Universal Pictures became the first major studio in the COVID-19 era to break the theatrical window when announcing in March that Trolls World Tour — which had been set for an early April release — would instead be made available to rent on PVOD for 48 hours for $19.99. Any theaters that remained open were also offered the film, although by April, most theaters across the globe had gone dark.
Since then, a number of Hollywood films have gone straight to PVOD in the U.S. Mulan is unique in that it could do big box office business in the markets where it is playing theatrically, such as China and the rest of Asia.
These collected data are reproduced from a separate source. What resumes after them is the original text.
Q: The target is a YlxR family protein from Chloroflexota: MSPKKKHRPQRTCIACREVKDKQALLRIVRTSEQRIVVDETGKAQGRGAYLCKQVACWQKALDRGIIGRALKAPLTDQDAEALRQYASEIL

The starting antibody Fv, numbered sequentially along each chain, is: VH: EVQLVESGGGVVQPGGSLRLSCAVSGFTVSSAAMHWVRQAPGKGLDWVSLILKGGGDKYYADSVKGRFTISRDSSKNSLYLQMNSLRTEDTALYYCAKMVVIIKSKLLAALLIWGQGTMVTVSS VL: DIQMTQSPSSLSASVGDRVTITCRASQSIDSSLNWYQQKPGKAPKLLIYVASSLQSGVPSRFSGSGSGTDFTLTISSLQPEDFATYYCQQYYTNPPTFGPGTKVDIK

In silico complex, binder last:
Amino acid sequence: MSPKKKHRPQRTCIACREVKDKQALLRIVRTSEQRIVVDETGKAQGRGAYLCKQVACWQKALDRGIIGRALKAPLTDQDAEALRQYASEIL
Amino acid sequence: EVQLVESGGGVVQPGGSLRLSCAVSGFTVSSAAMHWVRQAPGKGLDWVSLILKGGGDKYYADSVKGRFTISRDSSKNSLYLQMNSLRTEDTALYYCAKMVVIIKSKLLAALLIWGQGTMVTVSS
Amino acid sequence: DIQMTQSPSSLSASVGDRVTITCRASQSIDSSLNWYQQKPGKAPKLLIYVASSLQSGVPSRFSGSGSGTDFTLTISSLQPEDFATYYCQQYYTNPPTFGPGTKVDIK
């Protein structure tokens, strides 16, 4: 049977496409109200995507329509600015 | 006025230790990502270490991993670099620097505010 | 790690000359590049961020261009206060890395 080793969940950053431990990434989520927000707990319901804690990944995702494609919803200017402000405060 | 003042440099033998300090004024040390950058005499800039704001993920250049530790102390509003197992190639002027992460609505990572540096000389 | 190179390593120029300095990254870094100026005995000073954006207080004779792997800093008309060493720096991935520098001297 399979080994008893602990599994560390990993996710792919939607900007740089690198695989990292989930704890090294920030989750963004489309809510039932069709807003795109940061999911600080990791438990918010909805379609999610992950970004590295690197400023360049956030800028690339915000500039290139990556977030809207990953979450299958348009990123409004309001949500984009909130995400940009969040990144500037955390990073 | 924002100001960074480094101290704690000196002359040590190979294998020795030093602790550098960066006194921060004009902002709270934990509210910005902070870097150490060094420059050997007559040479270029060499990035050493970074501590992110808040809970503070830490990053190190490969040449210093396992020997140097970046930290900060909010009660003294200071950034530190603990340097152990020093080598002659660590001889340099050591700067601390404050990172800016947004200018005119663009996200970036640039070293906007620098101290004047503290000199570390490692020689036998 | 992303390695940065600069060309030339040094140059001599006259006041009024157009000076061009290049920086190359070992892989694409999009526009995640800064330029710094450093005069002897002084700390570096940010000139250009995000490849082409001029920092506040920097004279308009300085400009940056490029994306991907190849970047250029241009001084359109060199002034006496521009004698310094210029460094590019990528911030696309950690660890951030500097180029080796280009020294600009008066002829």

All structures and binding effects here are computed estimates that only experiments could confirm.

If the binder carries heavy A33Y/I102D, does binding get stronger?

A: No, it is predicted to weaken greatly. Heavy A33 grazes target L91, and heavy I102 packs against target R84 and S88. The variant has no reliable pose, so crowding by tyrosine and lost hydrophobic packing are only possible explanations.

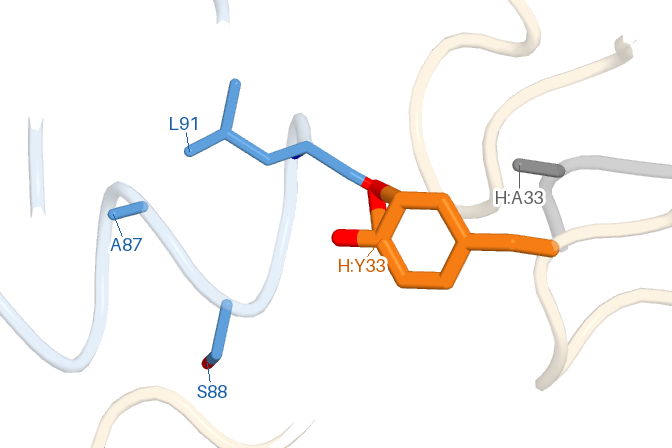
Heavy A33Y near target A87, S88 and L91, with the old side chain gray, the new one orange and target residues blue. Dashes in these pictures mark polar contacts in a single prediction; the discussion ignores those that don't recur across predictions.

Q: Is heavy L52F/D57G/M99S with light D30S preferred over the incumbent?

The Disney film also stars veteran Hong Kong and Chinese actors Jet Li, Gong Li and Donnie Yen, along with Jason Scott Lee, Yoson An, Utkarsh Ambudkar, Ron Yuan, Tzi Ma, Rosalind Chao, Cheng Pei-Pei, Nelson Lee and Chum Ehelepola. Veteran Hong Kong hitmaker Bill Kong (Crouching Tiger, Hidden Dragon, Monster Hunt) served as a creative consultant and executive producer on the film.
Unlike box office grosses, Hollywood studios don’t have to report PVOD numbers. NBCUniversal brass have said that Trolls World Tour made $100 million in the U.S. but haven’t elaborated further.
Speaking to investors in August, Walt Disney Co. CEO Bob Chapek stressed that Mulan is a “one-off” and shouldn’t be taken to mean that the company is looking to permanently alter theatrical windowing. “That said,” Chapek added, “we find it very interesting to be able to take a new offering to consumers at that $29.99 price and learn from it and see what happens not only in terms of the uptick of the number of subscribers we got on the platform, but also the number of transactions we get on that PVOD offering.”